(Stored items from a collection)
↓

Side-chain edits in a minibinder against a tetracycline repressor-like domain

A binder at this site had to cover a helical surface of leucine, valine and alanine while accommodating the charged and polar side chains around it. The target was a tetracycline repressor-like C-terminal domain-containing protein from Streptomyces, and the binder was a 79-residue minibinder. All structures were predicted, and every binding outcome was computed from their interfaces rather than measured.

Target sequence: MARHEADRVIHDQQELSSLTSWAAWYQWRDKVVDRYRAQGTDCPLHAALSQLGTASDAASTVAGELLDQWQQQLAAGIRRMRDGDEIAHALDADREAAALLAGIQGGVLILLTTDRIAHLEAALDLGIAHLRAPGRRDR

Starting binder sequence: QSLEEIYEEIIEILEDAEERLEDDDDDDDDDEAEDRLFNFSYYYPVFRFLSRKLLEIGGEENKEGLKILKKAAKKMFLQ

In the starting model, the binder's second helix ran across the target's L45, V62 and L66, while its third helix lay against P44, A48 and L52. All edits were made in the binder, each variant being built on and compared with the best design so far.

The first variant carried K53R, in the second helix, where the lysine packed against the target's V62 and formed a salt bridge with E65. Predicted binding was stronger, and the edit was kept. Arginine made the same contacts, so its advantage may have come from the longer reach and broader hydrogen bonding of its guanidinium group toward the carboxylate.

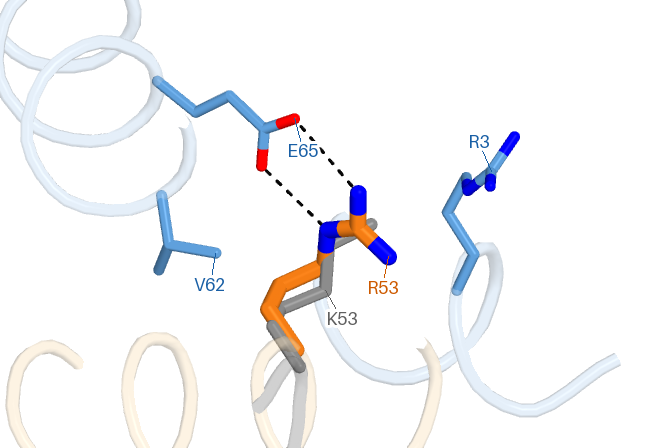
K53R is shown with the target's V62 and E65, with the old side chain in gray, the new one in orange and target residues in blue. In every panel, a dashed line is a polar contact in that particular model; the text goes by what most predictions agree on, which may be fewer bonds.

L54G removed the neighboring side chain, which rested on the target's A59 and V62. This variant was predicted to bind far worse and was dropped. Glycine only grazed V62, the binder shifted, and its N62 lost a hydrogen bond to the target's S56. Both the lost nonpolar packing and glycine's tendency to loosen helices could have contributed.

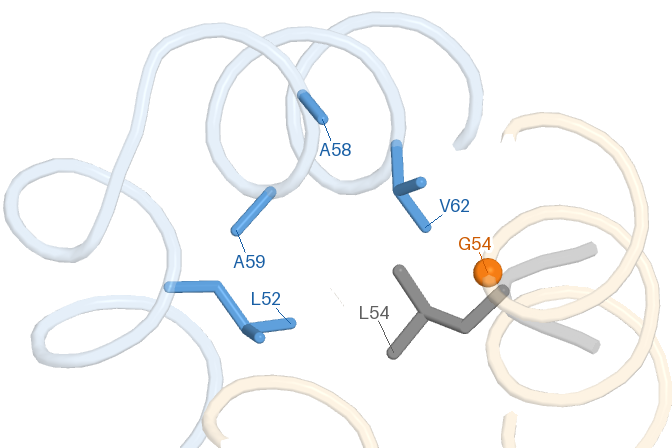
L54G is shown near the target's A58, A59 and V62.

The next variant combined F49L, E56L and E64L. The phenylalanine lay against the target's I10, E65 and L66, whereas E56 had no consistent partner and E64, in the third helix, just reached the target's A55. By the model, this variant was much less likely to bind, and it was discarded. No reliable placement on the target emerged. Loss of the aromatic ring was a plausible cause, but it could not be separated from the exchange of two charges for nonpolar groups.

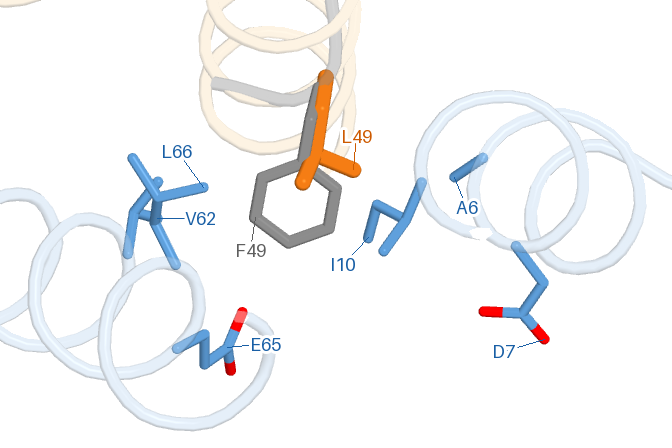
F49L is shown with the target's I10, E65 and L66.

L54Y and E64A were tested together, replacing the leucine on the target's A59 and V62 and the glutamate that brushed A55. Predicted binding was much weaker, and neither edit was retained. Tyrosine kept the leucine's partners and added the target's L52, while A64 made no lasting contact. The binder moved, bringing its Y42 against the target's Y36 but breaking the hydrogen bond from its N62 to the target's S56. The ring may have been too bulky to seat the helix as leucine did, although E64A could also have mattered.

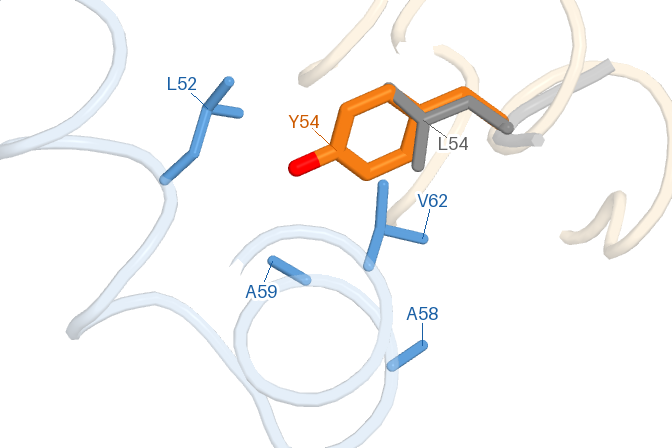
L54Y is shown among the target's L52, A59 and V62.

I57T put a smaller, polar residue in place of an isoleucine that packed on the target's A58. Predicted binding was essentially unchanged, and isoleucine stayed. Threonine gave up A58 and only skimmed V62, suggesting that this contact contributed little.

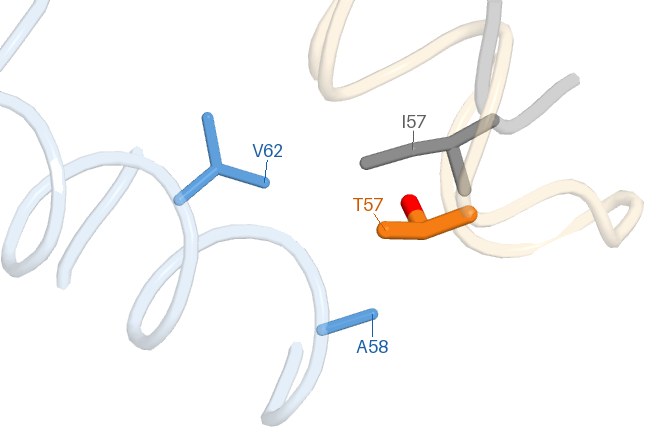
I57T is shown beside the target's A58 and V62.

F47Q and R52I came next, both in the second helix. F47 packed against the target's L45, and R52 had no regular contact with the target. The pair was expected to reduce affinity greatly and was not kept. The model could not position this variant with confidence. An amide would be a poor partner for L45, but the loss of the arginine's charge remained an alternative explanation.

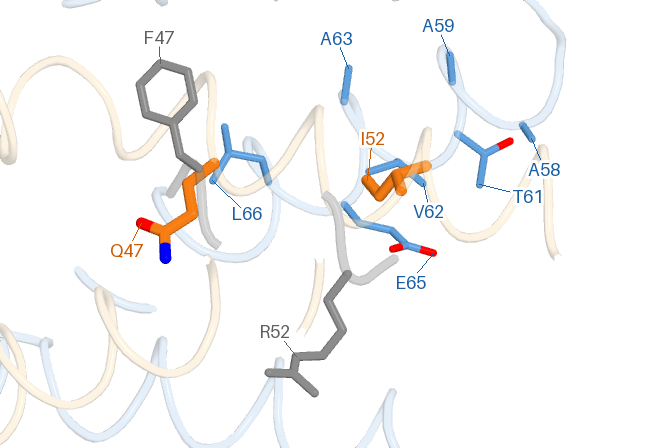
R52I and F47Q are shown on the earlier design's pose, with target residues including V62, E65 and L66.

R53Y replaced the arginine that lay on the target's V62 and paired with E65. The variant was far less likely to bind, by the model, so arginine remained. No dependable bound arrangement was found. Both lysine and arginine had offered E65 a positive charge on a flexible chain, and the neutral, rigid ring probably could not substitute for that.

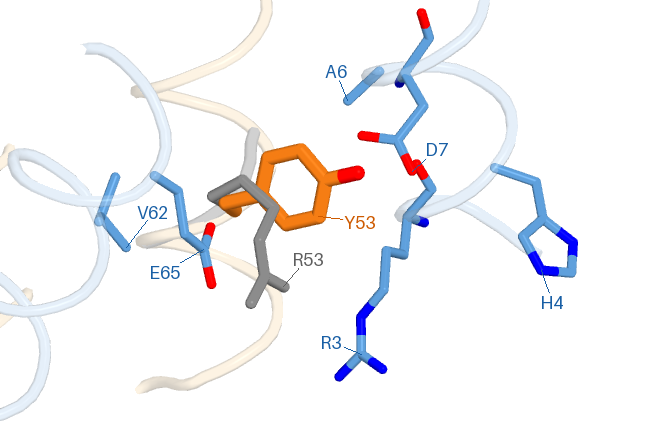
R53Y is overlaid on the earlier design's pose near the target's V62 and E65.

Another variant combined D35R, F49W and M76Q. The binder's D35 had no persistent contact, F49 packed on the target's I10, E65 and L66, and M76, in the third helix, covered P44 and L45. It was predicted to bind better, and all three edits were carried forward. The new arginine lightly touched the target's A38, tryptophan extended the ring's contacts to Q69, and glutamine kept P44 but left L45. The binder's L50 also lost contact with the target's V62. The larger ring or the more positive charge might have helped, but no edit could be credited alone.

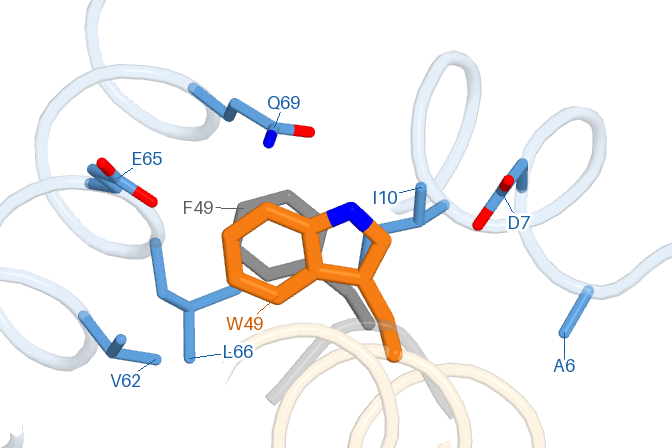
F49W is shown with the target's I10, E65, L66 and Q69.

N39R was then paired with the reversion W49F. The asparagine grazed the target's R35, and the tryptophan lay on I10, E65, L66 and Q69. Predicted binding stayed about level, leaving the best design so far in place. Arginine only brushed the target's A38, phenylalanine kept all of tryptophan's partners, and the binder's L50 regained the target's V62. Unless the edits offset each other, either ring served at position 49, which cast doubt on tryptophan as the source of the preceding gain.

↑

▸ Required action: Above are records with pictures. Reproduce exactly only the lines from the line with "I57T put a smaller, polar" through the line with "F49W is shown", both ends included, and leave the pictures out.

▸ Solution for this task:
I57T put a smaller, polar residue in place of an isoleucine that packed on the target's A58. Predicted binding was essentially unchanged, and isoleucine stayed. Threonine gave up A58 and only skimmed V62, suggesting that this contact contributed little.

I57T is shown beside the target's A58 and V62.

F47Q and R52I came next, both in the second helix. F47 packed against the target's L45, and R52 had no regular contact with the target. The pair was expected to reduce affinity greatly and was not kept. The model could not position this variant with confidence. An amide would be a poor partner for L45, but the loss of the arginine's charge remained an alternative explanation.

R52I and F47Q are shown on the earlier design's pose, with target residues including V62, E65 and L66.

R53Y replaced the arginine that lay on the target's V62 and paired with E65. The variant was far less likely to bind, by the model, so arginine remained. No dependable bound arrangement was found. Both lysine and arginine had offered E65 a positive charge on a flexible chain, and the neutral, rigid ring probably could not substitute for that.

R53Y is overlaid on the earlier design's pose near the target's V62 and E65.

Another variant combined D35R, F49W and M76Q. The binder's D35 had no persistent contact, F49 packed on the target's I10, E65 and L66, and M76, in the third helix, covered P44 and L45. It was predicted to bind better, and all three edits were carried forward. The new arginine lightly touched the target's A38, tryptophan extended the ring's contacts to Q69, and glutamine kept P44 but left L45. The binder's L50 also lost contact with the target's V62. The larger ring or the more positive charge might have helped, but no edit could be credited alone.

F49W is shown with the target's I10, E65, L66 and Q69.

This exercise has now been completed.